816.51/9–144
The Ambassador in El Salvador (Thurston) to the Secretary of State
[Received September 5.]
Sir: I have the honor to review at this time recent developments concerning the prospective renewal of service on El Salvador’s external debt, as they are known to the Embassy from conversations with Mr. V. Manuel Valdés, who has just returned from Washington. [Page 1128] The Embassy has received from Mr. Valdés a draft copy of the Offer which the Salvadoran Government will soon make to American and British bondholder. It is understood that the Department also has this document.3
Mr. Valdés has presented the Offer to the Minister of Finance, and he hopes that it will be submitted to the National Legislative Assembly, which convenes today in special session, as soon as possible. According to Mr. Valdés, the attorneys in Washington employed by the Salvadoran Government expressed the opinion that the Offer in its final form should be submitted to the Salvadoran legislature for approval in advance of its public announcement. It is expected that the National Legislative Assembly will be in session for the next ten days and that this matter will be given consideration during that time.
Following approval of the Offer by the National Legislative Assembly, it is understood that the Government will issue a letter of appointment naming the Central Reserve Bank of El Salvador as its fiscal agent (on a non-profit basis) to handle service on the debt, and that the Bank in turn will appoint the National City Bank of New York as its representative in the United States for the same purpose. All preliminary arrangements have been made concerning these appointments. By the end of September or in early October it is expected that a public announcement of the Offer will be made, after its approval by the Securities Exchange Commission. It is said that the Offer has already been approved by the New York Stock Exchange, on which the Salvadoran bonds will henceforth be listed.
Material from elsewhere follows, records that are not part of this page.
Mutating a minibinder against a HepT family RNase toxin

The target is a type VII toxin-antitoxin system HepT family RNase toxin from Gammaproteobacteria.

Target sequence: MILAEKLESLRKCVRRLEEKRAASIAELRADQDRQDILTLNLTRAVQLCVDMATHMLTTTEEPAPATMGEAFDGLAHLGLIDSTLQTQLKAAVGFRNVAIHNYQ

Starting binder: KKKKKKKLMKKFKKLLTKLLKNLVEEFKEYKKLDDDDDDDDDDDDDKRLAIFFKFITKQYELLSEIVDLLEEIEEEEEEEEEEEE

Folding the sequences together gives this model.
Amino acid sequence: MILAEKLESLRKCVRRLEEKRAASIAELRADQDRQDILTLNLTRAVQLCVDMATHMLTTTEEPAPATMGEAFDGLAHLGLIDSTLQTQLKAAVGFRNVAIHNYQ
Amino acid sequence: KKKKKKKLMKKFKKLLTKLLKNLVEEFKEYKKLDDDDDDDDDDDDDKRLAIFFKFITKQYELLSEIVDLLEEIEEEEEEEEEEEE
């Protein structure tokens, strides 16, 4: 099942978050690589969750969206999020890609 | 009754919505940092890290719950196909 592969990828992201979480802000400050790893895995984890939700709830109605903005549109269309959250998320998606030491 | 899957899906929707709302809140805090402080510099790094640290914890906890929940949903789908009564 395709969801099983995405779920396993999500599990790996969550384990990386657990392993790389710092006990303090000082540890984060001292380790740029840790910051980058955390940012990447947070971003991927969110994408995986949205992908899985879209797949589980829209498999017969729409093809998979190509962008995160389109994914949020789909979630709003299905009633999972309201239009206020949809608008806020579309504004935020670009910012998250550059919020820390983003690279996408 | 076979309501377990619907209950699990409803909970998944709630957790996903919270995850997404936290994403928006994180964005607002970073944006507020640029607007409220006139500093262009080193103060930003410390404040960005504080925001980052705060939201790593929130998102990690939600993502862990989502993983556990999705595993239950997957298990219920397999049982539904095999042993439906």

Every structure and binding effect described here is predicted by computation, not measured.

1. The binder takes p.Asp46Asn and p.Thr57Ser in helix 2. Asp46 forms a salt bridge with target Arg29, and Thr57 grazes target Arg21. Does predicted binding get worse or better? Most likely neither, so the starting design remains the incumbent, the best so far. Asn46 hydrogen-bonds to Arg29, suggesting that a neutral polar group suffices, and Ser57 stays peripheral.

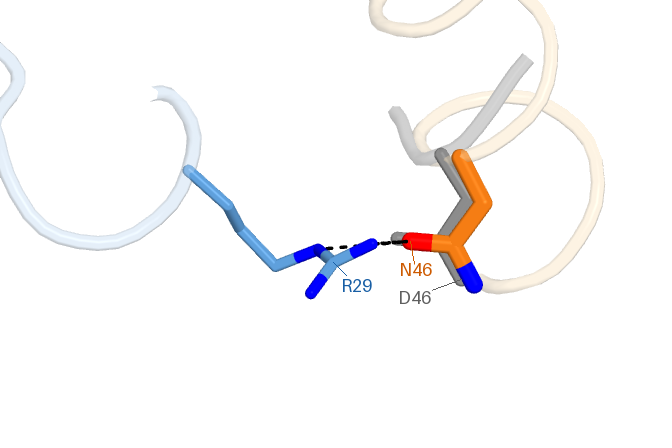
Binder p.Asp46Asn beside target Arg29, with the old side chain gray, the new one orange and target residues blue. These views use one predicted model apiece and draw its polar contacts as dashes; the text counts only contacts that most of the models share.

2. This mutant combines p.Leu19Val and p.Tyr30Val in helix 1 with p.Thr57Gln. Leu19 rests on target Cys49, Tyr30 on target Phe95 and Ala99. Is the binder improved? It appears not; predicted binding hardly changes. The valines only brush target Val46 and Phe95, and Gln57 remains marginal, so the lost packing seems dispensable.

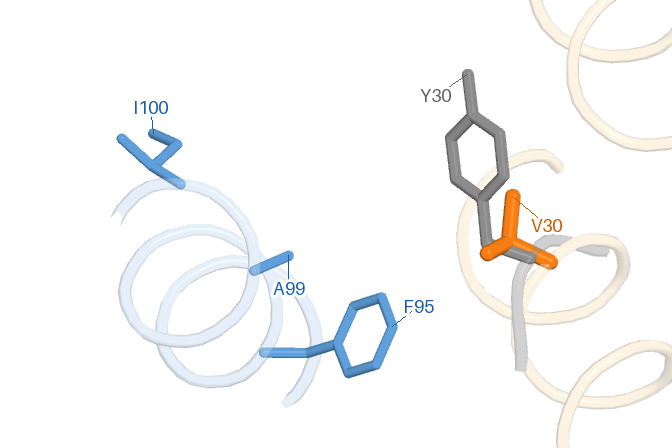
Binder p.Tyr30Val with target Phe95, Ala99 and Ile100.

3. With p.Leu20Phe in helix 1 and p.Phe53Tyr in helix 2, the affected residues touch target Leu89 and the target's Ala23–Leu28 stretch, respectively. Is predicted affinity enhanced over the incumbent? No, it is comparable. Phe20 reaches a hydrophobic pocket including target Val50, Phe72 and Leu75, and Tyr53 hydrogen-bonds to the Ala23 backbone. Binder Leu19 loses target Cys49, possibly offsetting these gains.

Mr. Valdés states that the Salvadoran Government has already begun the amortization of its bonds, within the terms of the new Offer, and that a total of very close to $225,000 has been expended since May, 1944 for their retirement.
It is further understood that the Salvadoran Government has transferred sufficient funds to the Central Reserve Bank to meet the interest payments due on July 1, 1944, and most of the funds needed to pay the January 1, 1945, coupons. The Central Reserve Bank in turn has transmitted these funds to the National City Bank of New York and to the Bank of London and South America, Ltd., in London. As the Department is aware, the Foreign Bondholders’ Protective Council of New York, the National City Bank and the Salvadoran representatives then in Washington agreed that it would be most difficult and perhaps illegal to make the July 1, 1944, interest payment at that time, and that it would be preferable not to disrupt negotiations leading to the new Offer in order to make the payment.
The transmission of funds to New York and London for payment of the July 1, 1944, interest coupons was made pursuant to Legislative [Page 1129] Decree No. 69 of June 19, 1944, published in the Diario Oficial on June 27 and transmitted to the Department by despatch No. 1768 dated June 28, 1944.4 In its despatch the Embassy stated that “This action is of little importance other than as an administrative arrangement”, believing that the Decree simply authorized the Salvadoran Treasury to transfer funds to the Central Reserve Bank in an amount sufficient to meet subsequent interest payments. It is now clear, however, that the Salvadoran Government intended by this Decree to renew service immediately as an indication of good faith. The National City Bank, for its part, is said to have stated that this Decree would appear to permit payment of the July 1, 1944, interest coupons only within the terms of the Offer, and that service could not therefore be resumed until the Offer was definitely made.
According to Mr. Valdés’ figures, the Salvadoran Government will make payments during 1944 totalling at least $1,076,863.19, of which $800,000 constitutes the regular Service and Sinking Fund under the Offer (including the $225,000 already spent for amortization) and the remaining $276,863.19 represents payments which will be made to bondholders who did not agree to the 1933 and 1936 readjustments and to holders of scrip.
It is said that the Manufacturer’s Trust Company of New York still holds close to $127,000 of Salvadoran funds entrusted to it as Fiscal Agent under the previous arrangements, and that the release of this money may be dependent upon legal action.